Go through the entries below. Copy each line in which "only" appears.

Collected data:
* * * * * * *

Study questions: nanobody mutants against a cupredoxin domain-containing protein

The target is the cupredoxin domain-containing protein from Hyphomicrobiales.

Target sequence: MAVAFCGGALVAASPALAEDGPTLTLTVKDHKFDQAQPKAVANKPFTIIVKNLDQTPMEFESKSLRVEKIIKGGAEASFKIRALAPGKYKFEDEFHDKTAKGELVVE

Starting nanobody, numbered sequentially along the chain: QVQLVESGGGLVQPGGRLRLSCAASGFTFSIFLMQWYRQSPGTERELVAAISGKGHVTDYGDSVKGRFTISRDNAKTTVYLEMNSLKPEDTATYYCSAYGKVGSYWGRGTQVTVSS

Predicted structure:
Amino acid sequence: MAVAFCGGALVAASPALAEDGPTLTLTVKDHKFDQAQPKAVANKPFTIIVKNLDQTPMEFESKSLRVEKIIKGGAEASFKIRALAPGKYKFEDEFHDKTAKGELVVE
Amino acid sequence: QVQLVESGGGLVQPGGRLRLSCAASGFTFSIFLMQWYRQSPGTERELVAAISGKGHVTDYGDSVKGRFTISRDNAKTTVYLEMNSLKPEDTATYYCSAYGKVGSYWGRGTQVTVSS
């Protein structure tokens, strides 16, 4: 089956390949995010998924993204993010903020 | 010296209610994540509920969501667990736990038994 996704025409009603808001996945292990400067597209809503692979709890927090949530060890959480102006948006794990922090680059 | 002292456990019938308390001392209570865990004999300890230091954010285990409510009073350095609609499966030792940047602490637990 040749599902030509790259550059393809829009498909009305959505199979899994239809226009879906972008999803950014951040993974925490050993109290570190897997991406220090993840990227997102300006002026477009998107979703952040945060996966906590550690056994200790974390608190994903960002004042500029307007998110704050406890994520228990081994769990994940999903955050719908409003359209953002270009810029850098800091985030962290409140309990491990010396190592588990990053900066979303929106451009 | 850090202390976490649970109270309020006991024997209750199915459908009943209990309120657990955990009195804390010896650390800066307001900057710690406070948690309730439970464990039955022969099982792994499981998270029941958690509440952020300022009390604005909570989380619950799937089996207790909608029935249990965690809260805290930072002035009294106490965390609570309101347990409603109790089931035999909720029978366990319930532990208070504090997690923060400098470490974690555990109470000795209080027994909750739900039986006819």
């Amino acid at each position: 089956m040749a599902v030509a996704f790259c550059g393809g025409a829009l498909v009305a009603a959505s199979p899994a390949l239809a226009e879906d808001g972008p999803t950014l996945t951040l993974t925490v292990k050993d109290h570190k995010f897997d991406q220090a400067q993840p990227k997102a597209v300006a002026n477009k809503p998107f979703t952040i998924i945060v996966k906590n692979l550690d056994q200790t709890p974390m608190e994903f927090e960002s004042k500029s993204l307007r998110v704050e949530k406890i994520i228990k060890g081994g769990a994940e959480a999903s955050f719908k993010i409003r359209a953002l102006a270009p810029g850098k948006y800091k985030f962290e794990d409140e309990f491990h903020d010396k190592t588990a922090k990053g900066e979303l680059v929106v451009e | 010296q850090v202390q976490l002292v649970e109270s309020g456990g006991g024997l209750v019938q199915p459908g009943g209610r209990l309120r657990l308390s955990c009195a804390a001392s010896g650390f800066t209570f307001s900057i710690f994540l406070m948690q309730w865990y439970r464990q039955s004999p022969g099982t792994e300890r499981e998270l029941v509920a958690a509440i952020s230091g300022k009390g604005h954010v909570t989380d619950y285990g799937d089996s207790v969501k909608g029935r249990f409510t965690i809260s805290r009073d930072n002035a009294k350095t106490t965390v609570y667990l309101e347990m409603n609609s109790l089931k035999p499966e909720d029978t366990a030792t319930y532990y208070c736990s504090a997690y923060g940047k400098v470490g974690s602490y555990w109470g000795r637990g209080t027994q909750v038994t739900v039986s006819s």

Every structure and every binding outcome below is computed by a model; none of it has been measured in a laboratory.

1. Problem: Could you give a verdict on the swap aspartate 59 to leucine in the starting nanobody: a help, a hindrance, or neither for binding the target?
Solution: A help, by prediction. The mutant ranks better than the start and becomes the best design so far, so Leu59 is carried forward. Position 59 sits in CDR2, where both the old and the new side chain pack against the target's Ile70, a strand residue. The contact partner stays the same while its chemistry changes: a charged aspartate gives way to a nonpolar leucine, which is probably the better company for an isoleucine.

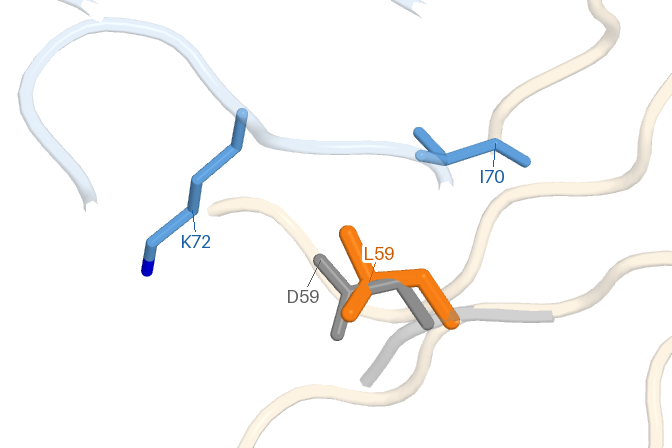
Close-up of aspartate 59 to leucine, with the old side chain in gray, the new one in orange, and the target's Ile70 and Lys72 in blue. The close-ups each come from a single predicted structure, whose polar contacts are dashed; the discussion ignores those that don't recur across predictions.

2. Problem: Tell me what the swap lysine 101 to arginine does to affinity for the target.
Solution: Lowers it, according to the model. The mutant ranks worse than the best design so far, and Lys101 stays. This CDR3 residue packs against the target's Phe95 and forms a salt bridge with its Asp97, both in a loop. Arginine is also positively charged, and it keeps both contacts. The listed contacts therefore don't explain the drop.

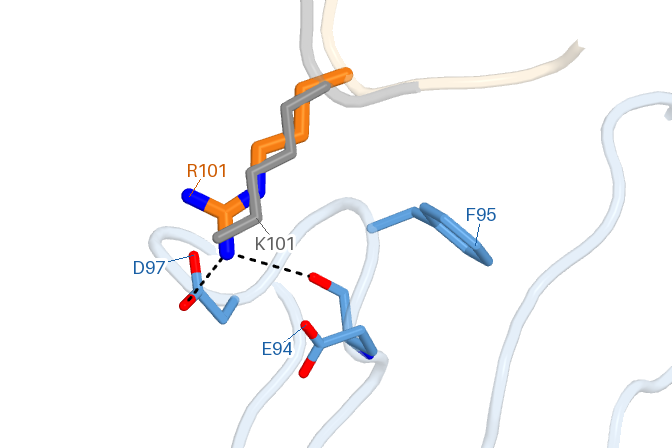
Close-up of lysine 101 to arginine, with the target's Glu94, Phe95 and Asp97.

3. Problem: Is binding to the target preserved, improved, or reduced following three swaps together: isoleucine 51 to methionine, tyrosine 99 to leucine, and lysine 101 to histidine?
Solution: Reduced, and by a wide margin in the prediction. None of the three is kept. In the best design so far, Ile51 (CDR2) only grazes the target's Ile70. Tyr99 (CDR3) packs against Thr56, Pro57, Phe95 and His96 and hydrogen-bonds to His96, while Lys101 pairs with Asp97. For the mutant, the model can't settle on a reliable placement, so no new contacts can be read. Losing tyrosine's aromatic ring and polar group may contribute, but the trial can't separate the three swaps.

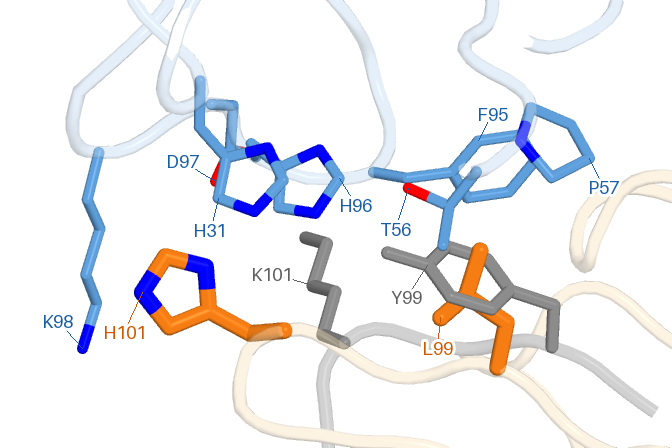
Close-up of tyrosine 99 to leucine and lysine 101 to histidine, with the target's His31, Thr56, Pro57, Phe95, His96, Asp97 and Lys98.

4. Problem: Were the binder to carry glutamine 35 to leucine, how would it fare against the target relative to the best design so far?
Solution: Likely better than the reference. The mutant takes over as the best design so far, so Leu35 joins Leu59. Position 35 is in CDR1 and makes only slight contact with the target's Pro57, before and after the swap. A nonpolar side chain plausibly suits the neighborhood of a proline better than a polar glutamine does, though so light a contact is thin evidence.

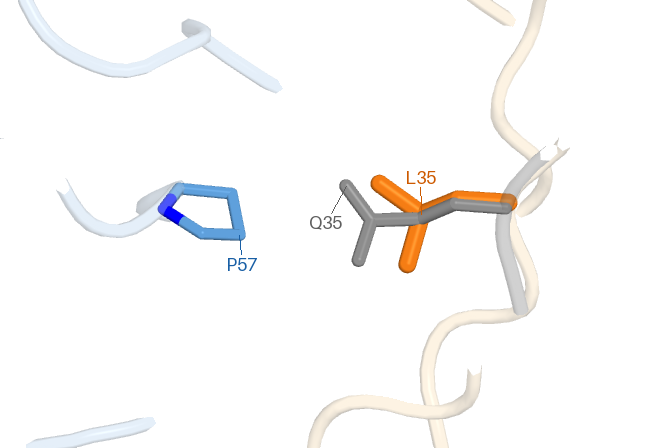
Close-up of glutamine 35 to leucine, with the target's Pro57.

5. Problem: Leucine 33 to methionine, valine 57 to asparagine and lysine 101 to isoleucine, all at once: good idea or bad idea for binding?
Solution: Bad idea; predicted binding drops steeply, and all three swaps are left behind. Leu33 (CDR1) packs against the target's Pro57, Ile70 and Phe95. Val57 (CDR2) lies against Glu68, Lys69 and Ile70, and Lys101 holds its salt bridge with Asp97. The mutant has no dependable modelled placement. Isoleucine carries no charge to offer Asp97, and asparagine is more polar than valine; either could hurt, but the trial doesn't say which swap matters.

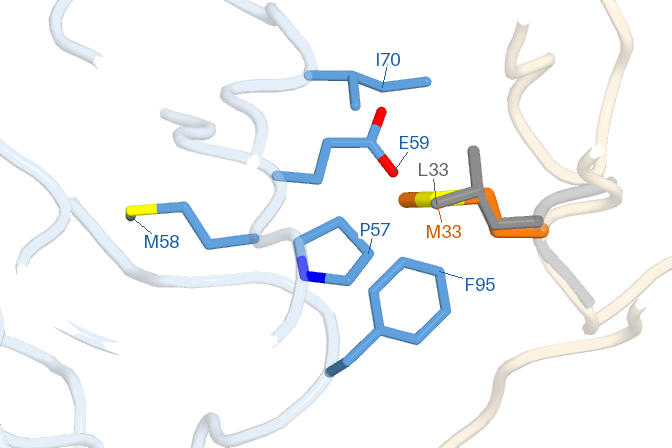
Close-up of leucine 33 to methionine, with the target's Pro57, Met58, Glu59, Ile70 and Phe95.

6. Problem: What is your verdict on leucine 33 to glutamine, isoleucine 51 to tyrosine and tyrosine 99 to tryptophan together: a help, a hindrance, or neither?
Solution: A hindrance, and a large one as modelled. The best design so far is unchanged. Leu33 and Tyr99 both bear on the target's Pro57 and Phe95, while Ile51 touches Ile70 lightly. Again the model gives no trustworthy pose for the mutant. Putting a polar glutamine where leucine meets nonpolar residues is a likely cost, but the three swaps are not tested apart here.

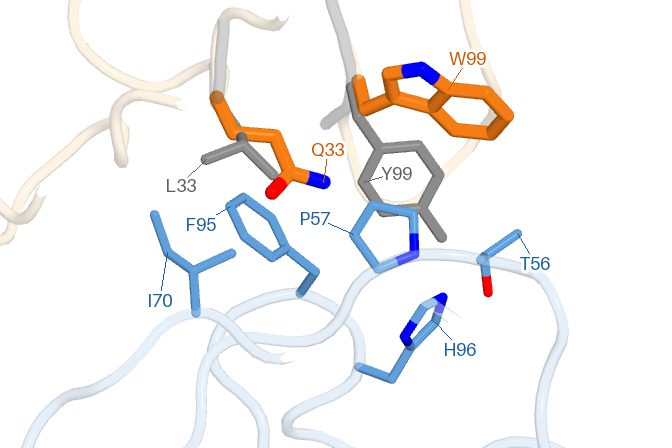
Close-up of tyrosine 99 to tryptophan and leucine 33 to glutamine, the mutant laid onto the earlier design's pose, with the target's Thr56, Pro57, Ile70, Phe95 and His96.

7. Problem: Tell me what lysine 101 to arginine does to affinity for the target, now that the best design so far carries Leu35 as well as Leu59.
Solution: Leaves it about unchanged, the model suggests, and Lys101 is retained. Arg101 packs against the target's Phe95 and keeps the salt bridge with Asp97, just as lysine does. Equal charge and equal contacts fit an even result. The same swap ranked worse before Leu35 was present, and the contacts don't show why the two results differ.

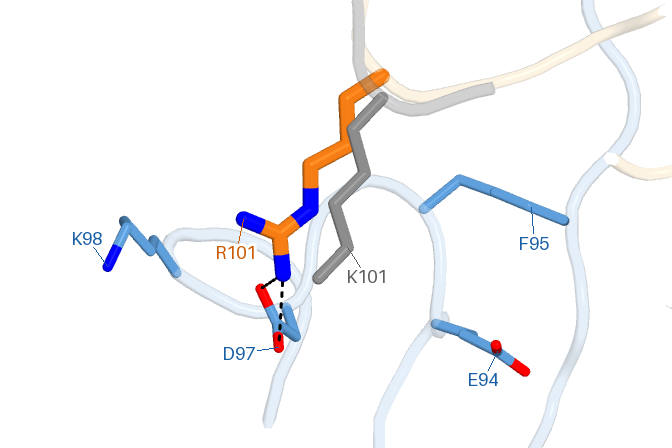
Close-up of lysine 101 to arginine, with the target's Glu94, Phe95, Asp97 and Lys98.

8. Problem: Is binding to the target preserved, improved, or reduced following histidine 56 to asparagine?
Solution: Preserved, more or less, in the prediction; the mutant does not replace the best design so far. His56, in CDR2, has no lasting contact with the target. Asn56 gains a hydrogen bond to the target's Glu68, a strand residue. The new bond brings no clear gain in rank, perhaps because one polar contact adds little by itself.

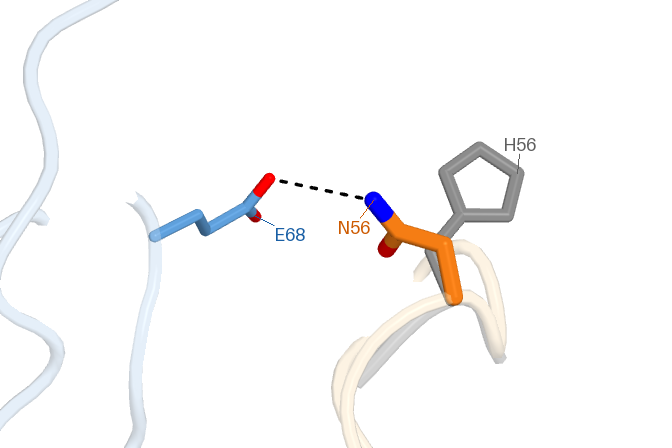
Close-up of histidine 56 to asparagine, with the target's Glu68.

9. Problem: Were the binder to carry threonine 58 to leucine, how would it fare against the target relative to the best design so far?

* * * * * * *

**RESPONSE AREA**
Solution: Reduced, and by a wide margin in the prediction. None of the three is kept. In the best design so far, Ile51 (CDR2) only grazes the target's Ile70. Tyr99 (CDR3) packs against Thr56, Pro57, Phe95 and His96 and hydrogen-bonds to His96, while Lys101 pairs with Asp97. For the mutant, the model can't settle on a reliable placement, so no new contacts can be read. Losing tyrosine's aromatic ring and polar group may contribute, but the trial can't separate the three swaps.
Solution: Likely better than the reference. The mutant takes over as the best design so far, so Leu35 joins Leu59. Position 35 is in CDR1 and makes only slight contact with the target's Pro57, before and after the swap. A nonpolar side chain plausibly suits the neighborhood of a proline better than a polar glutamine does, though so light a contact is thin evidence.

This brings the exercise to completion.